» **What you will do**
Output, word for word, the lines of this listing that fall between the line with "For Y60->Q with" and the line with "Y60->Q is shown", counting both of those lines, and no others.

» **Records for processing**

•••

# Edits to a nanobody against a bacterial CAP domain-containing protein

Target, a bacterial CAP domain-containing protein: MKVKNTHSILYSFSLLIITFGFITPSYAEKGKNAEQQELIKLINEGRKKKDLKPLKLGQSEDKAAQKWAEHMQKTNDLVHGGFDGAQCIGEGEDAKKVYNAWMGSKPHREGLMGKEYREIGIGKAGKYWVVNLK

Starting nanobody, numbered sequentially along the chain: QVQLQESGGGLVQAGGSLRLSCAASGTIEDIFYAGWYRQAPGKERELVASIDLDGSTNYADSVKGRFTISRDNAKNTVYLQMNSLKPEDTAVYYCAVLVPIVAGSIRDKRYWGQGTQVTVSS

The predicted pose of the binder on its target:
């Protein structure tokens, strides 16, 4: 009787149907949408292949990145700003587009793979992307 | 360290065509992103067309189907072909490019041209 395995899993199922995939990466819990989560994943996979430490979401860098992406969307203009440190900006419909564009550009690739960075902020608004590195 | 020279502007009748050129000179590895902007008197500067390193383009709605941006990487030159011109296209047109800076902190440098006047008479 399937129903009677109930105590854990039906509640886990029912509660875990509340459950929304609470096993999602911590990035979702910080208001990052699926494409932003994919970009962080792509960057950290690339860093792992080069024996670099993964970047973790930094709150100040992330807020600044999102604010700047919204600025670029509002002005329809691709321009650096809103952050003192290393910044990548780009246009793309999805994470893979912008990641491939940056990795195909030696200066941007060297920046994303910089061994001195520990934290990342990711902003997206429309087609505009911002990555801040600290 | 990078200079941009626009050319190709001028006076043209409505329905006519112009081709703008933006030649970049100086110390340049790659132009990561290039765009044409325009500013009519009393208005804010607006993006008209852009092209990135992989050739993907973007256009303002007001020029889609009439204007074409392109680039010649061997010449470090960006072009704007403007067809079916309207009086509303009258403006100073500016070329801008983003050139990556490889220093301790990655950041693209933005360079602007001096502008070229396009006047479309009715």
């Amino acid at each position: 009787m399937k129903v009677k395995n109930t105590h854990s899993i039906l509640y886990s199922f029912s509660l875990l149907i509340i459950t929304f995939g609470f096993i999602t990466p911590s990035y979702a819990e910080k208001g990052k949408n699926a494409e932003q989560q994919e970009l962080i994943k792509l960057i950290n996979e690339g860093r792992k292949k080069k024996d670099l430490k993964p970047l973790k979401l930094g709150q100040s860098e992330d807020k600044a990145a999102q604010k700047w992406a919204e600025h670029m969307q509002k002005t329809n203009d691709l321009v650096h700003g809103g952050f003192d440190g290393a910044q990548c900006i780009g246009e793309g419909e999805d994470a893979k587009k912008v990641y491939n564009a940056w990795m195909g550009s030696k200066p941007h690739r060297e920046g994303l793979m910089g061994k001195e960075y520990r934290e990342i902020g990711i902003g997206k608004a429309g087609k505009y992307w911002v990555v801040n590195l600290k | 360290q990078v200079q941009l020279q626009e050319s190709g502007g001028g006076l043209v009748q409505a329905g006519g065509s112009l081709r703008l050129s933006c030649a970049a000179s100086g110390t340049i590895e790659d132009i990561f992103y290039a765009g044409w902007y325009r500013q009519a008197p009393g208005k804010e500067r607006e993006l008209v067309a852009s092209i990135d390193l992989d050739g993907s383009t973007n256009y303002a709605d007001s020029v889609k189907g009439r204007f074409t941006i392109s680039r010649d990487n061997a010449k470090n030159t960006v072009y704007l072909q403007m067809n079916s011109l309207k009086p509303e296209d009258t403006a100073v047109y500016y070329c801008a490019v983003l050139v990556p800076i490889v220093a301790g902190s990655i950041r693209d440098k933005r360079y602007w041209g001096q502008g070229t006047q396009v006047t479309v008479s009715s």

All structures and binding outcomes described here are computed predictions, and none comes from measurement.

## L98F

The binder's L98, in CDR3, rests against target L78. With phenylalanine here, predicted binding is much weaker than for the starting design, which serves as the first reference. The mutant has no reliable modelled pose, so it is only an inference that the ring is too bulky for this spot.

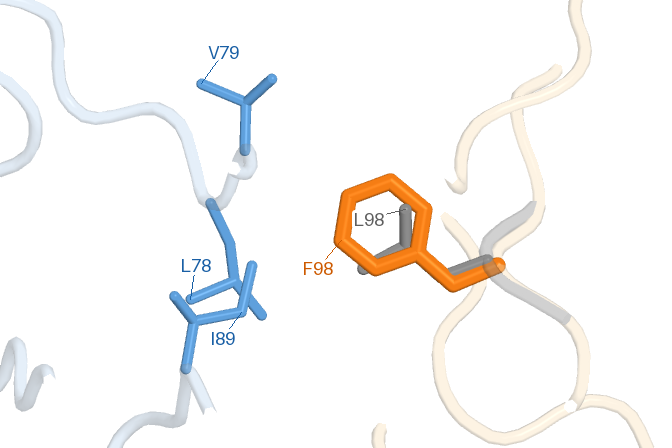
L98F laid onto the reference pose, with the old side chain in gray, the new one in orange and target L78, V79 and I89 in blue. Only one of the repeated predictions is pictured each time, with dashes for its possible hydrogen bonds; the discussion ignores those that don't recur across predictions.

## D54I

•••

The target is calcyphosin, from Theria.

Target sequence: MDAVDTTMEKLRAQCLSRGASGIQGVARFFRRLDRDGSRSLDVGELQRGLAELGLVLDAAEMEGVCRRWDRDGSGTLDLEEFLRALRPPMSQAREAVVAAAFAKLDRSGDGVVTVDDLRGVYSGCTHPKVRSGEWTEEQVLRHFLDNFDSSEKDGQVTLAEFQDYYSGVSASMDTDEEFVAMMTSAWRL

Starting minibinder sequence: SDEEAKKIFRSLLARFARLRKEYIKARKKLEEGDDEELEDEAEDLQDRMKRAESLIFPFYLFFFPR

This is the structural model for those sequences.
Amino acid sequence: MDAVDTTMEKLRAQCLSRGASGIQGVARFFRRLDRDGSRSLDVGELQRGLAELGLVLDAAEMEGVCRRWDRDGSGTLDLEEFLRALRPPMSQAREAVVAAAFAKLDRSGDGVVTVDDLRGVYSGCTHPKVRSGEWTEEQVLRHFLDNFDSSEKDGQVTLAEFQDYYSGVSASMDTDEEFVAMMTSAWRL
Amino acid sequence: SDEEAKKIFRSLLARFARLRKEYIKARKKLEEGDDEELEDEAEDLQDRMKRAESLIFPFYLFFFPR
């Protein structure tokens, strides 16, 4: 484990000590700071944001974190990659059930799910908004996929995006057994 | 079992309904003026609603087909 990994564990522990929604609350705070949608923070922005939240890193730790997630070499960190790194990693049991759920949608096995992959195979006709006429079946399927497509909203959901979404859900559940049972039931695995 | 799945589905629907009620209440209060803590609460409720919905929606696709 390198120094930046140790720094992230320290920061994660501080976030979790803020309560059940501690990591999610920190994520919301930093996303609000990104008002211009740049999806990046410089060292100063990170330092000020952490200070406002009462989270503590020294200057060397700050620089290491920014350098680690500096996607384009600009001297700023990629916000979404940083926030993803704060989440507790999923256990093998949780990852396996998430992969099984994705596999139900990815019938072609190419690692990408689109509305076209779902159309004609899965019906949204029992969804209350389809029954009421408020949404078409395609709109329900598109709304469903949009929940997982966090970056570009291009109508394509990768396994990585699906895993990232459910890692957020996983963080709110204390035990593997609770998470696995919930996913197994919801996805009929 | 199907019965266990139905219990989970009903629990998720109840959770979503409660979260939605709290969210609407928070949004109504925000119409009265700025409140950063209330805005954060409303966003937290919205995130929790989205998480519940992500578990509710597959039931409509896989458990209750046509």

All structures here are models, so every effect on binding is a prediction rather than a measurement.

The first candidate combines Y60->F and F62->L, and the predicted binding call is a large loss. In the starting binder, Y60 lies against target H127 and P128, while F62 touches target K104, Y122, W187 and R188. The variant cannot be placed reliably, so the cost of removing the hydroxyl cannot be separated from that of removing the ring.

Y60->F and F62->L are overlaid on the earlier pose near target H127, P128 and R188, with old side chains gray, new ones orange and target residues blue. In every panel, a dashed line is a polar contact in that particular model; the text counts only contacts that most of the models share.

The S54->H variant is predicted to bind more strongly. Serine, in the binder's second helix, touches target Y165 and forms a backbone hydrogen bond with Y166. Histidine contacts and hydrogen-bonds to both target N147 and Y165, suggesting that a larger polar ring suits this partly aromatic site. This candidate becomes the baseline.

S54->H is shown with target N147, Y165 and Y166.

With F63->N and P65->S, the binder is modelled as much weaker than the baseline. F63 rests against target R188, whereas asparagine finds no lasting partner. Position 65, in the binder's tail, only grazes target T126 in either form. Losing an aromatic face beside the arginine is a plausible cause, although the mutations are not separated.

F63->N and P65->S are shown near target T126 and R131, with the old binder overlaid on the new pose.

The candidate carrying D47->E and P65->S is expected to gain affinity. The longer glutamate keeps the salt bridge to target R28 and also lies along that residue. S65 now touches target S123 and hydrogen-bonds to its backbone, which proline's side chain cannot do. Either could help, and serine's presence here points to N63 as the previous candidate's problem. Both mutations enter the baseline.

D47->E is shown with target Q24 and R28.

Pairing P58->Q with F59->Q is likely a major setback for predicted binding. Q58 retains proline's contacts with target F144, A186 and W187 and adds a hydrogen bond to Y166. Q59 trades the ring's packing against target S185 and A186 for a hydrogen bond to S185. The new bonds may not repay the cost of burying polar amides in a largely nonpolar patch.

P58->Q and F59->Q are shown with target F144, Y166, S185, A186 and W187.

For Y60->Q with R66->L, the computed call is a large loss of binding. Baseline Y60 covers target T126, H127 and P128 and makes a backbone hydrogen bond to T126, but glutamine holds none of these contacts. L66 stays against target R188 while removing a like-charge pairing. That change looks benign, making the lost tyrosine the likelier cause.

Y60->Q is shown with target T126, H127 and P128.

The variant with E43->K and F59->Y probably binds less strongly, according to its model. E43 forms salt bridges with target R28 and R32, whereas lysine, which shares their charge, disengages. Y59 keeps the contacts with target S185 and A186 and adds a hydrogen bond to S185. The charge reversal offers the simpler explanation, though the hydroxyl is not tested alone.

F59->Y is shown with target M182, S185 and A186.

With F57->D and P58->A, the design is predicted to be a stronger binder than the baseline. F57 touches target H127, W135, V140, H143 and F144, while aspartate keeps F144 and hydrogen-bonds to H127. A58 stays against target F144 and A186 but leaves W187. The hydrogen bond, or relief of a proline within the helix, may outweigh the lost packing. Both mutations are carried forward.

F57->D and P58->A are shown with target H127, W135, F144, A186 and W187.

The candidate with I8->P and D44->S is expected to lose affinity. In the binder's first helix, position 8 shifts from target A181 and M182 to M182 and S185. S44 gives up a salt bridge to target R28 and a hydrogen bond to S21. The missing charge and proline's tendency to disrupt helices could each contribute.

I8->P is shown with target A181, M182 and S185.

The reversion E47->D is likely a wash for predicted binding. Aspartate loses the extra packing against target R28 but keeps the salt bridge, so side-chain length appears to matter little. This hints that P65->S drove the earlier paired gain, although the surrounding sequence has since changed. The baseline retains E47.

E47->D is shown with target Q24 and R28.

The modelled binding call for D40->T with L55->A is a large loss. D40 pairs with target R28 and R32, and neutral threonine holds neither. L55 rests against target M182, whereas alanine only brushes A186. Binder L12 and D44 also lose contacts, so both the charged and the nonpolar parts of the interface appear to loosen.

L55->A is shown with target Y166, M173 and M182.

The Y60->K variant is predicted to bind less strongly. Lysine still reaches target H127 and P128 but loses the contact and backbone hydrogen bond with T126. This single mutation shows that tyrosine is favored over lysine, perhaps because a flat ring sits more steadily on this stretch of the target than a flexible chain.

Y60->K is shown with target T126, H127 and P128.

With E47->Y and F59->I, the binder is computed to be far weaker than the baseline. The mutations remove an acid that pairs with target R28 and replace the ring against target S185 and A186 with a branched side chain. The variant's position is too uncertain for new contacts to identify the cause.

•••

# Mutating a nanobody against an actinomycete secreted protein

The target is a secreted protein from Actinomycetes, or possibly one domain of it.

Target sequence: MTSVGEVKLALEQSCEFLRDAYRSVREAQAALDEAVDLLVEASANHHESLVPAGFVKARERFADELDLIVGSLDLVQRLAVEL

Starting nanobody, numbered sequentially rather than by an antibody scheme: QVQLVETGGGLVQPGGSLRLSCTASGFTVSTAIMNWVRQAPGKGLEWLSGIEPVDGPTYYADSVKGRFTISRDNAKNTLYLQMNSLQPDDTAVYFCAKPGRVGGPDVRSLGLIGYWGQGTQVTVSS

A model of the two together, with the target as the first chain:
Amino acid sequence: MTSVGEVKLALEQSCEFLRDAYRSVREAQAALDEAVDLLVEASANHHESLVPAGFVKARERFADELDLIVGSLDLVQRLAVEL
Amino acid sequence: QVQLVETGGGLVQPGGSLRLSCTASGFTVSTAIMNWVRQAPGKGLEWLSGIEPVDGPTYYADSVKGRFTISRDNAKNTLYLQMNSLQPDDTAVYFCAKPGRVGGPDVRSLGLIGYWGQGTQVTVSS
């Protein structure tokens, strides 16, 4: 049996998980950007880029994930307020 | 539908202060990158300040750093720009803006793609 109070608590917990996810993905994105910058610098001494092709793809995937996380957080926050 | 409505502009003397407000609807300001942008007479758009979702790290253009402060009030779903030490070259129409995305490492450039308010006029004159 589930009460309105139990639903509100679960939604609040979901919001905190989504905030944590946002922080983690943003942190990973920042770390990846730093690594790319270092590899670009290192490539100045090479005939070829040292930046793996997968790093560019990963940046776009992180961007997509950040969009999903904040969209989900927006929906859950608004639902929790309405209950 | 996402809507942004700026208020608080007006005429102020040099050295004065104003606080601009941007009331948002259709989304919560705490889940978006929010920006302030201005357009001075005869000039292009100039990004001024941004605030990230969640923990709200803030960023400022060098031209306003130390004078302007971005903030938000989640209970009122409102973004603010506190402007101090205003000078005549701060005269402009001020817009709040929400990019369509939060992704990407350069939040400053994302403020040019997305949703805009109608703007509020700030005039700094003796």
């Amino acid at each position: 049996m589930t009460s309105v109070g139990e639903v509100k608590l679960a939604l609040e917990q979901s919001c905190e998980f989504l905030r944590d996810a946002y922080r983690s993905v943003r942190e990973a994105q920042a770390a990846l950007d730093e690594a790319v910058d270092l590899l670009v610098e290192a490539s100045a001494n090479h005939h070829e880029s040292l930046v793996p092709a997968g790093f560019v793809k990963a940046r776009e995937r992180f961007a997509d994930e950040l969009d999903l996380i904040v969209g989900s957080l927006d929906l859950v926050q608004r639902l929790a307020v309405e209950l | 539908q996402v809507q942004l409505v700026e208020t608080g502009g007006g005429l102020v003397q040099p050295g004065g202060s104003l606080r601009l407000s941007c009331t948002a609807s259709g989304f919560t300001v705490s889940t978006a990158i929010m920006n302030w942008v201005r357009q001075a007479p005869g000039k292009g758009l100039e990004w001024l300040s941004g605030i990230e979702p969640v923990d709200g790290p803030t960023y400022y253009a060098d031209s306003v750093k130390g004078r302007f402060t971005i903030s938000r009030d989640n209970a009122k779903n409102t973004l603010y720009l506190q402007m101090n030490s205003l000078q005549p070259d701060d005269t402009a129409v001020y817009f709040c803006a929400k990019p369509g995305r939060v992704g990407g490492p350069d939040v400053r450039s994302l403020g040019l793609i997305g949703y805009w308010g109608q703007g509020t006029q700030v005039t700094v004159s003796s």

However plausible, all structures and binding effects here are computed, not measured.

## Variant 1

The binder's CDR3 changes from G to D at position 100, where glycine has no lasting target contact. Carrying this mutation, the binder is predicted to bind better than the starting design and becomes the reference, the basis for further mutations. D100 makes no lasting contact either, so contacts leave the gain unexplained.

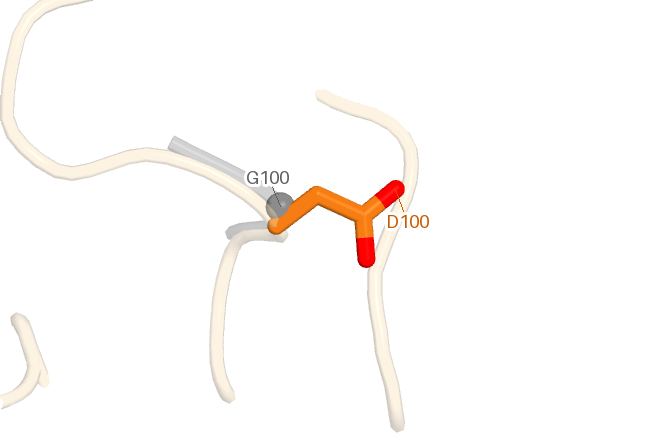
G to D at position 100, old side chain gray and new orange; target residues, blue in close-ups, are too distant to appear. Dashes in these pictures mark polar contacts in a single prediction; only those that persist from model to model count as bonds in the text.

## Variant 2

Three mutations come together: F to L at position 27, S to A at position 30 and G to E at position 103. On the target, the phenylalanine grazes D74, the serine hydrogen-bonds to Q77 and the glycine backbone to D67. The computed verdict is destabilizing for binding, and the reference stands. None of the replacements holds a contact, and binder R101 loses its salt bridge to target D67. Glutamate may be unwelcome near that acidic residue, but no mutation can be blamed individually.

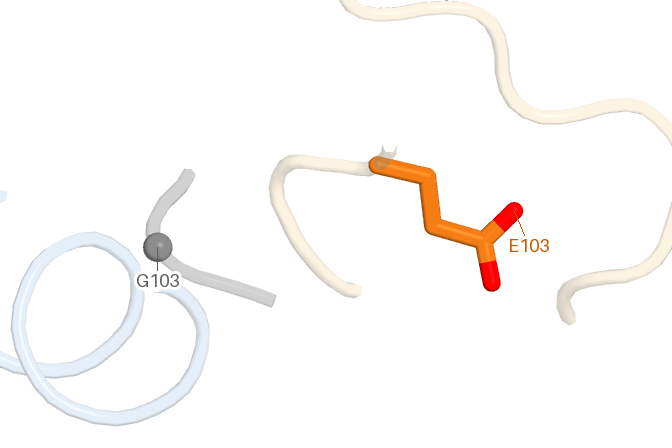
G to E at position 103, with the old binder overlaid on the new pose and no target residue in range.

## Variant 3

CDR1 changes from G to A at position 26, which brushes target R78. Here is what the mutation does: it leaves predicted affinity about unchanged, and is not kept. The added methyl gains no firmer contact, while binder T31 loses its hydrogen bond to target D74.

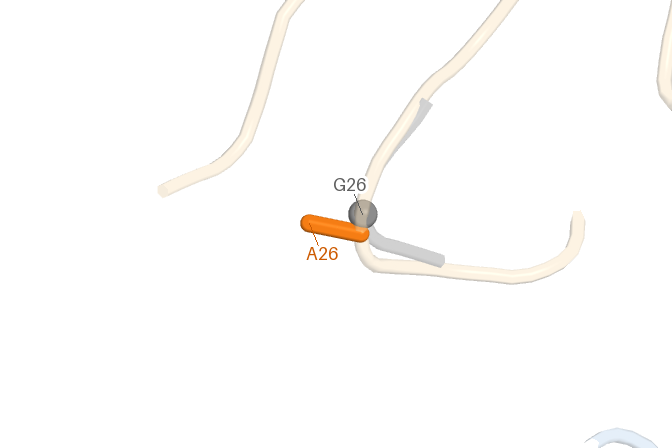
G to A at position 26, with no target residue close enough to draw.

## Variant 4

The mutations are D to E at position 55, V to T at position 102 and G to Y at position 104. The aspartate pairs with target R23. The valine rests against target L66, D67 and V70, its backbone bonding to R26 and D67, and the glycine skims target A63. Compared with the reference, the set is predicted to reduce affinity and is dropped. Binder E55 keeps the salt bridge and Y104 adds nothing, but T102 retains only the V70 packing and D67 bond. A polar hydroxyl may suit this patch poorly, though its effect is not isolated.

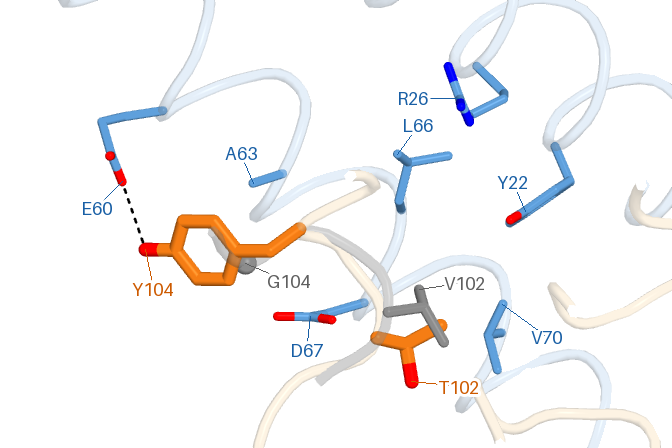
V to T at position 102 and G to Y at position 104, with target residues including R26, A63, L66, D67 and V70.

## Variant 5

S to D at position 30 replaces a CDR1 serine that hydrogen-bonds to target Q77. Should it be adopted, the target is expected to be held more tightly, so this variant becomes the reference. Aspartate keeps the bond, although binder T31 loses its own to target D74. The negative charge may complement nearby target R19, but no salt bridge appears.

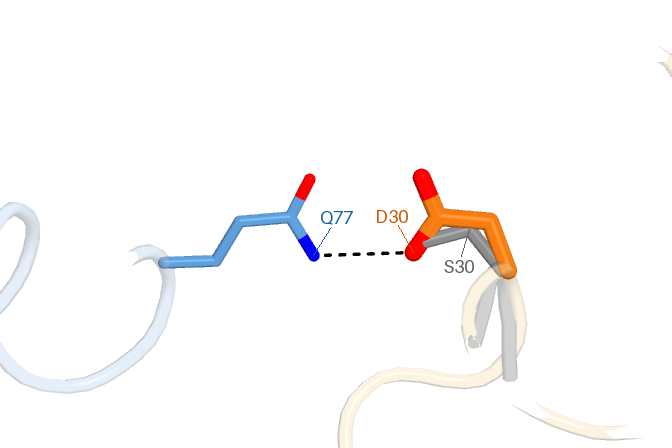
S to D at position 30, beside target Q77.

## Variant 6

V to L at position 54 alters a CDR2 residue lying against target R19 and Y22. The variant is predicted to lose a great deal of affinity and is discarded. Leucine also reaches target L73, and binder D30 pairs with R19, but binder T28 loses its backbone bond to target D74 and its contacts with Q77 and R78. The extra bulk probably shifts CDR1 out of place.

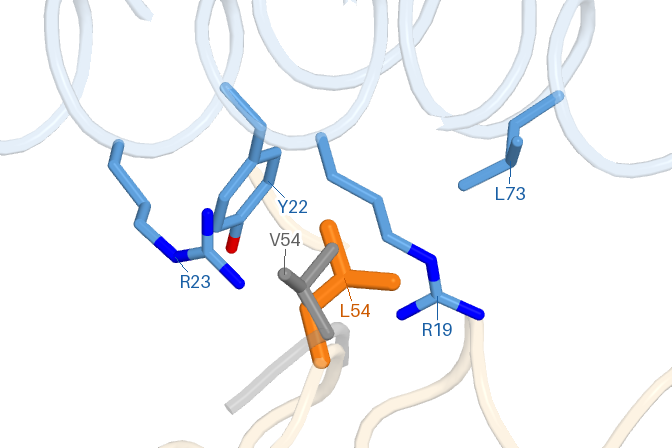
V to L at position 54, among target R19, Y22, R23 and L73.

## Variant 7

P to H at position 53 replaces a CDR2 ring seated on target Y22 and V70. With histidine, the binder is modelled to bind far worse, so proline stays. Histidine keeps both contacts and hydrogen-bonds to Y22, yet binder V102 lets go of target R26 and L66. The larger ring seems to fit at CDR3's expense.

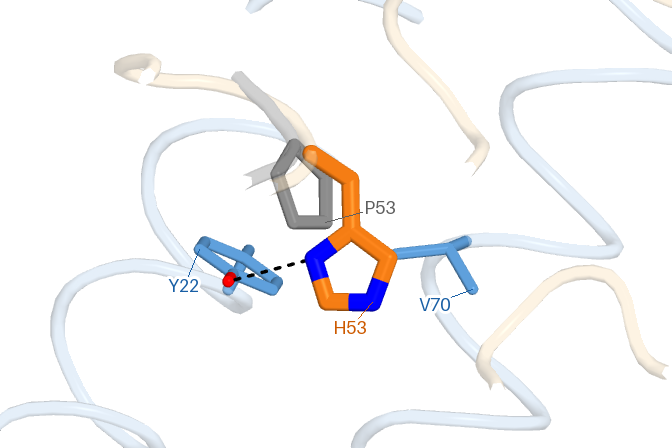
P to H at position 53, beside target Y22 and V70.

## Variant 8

•••

» **Answer space**
For Y60->Q with R66->L, the computed call is a large loss of binding. Baseline Y60 covers target T126, H127 and P128 and makes a backbone hydrogen bond to T126, but glutamine holds none of these contacts. L66 stays against target R188 while removing a like-charge pairing. That change looks benign, making the lost tyrosine the likelier cause.

Y60->Q is shown with target T126, H127 and P128.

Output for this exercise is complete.